Rakoczy brought up another Signal message from the middle of the riot in which Rhodes said, “Patriots are taking it into their own hands.” On the stand, Rhodes insisted he was just speaking as a third-party observer. 

As the prosecutor underscored, however, none of the messages showed Rhodes telling anyone to stay away from the Capitol while the riot was underway. Indeed, Rhodes had been telling fellow Oath Keepers for months that, if Trump did not invoke the Insurrection Act to stop Biden from becoming president, then patriots would take matters into their own hands. 
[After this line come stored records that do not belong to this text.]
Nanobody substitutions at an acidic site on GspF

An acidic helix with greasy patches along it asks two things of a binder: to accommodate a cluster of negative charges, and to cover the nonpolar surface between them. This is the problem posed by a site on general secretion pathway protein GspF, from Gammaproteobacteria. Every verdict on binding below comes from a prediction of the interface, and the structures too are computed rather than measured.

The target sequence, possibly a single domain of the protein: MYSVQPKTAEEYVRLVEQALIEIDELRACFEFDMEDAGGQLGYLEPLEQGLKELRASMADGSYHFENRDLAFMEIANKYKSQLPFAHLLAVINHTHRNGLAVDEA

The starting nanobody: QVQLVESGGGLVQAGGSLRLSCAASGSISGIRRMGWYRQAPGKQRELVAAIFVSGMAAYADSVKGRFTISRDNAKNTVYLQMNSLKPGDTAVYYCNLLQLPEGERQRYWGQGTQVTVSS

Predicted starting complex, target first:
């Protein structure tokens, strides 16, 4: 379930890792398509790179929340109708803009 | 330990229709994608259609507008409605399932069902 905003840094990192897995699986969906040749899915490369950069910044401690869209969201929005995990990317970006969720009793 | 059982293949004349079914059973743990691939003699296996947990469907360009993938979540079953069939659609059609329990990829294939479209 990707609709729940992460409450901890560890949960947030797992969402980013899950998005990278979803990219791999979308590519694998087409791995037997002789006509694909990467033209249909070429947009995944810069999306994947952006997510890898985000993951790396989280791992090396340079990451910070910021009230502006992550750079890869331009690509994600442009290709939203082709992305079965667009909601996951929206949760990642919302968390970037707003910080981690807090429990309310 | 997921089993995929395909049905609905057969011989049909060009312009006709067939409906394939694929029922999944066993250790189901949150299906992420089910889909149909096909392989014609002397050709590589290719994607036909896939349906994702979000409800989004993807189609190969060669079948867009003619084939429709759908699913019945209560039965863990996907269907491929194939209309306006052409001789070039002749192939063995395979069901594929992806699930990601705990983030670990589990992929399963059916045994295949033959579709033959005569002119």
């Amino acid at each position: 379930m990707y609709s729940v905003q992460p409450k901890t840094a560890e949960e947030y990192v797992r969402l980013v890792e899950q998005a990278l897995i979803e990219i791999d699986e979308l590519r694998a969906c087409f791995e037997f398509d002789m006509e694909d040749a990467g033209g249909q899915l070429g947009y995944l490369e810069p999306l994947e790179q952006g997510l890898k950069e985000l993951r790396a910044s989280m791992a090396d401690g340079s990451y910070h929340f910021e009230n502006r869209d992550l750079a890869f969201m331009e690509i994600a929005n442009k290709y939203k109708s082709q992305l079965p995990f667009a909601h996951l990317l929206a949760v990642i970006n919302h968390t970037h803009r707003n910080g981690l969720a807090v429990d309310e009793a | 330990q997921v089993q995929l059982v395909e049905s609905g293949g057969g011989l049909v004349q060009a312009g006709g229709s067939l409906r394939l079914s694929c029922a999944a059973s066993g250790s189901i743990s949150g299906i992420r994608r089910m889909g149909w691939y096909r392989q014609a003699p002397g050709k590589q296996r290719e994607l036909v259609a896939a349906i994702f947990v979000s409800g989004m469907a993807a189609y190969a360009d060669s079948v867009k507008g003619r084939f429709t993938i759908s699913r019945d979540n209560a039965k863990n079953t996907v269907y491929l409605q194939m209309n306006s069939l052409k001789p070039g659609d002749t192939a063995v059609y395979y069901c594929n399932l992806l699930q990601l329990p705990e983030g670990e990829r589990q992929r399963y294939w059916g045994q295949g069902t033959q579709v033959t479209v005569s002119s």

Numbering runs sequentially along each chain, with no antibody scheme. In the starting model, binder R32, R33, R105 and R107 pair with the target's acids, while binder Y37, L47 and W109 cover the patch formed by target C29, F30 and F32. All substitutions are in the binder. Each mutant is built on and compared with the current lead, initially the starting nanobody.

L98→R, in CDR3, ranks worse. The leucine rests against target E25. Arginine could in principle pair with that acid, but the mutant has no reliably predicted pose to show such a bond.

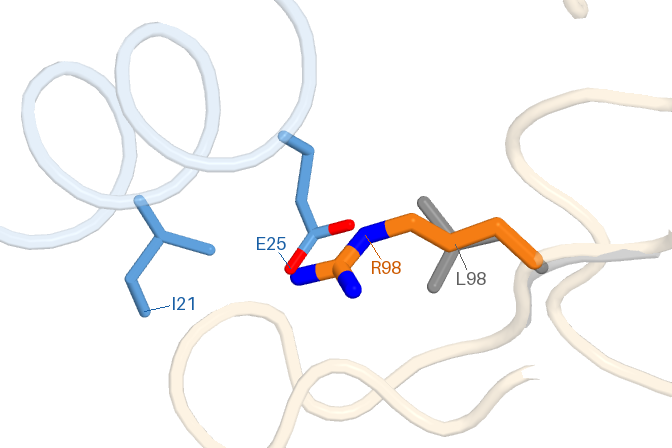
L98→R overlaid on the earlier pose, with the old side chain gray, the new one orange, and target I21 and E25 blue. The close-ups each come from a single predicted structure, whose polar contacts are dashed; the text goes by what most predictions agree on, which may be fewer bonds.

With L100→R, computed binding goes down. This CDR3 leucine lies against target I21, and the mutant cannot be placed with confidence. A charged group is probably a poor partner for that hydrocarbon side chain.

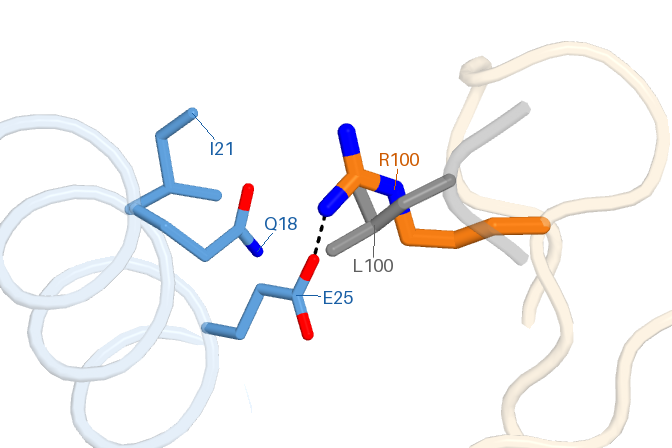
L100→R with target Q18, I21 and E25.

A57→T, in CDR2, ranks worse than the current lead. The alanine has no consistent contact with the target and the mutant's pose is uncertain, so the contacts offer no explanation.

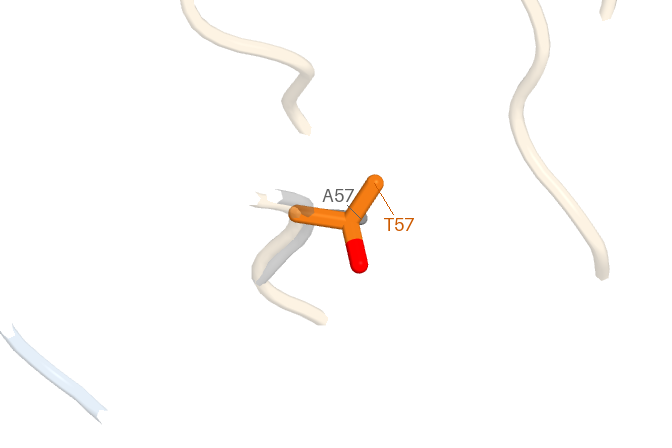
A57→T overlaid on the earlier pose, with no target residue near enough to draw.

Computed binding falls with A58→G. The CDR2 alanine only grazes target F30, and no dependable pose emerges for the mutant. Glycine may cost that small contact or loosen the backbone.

Rhodes conceded that his co-defendants Kelly Meggs, 53; Kenneth Harrelson, 41; and Jessica Watkins, 40 — each one accused of storming the Capitol — heard him make that statement. But he noted that the full quotation shown to the jury makes clear he said that patriots would take matters into their own hands if Trump did not act while president.  

Rhodes tried to downplay the significance of the date of Jan. 6 while on the witness stand Monday, insisting that Trump could have invoked the Insurrection Act at any time and not necessarily on the day Congress was ceremonially certifying the election results.

Prosecutors have brought seditious conspiracy counts against all five defendants — Rhodes, Meggs, Harrelson, Watkins and Thomas Caldwell, 68. This requires prosecutors to prove to the jury that the defendants had an actual agreement to "overthrow, put down, or to destroy by force" the U.S. government.  None of Rhodes' co-defendants are expected to testify. 

The Justice Department so far has charged more than 880 people in connection with the Capitol riot. As of Oct. 6, about 313 people have pleaded guilty to misdemeanors, about 99 have pleaded guilty to felonies. Approximately 152 people have been sentenced to a period of incarceration.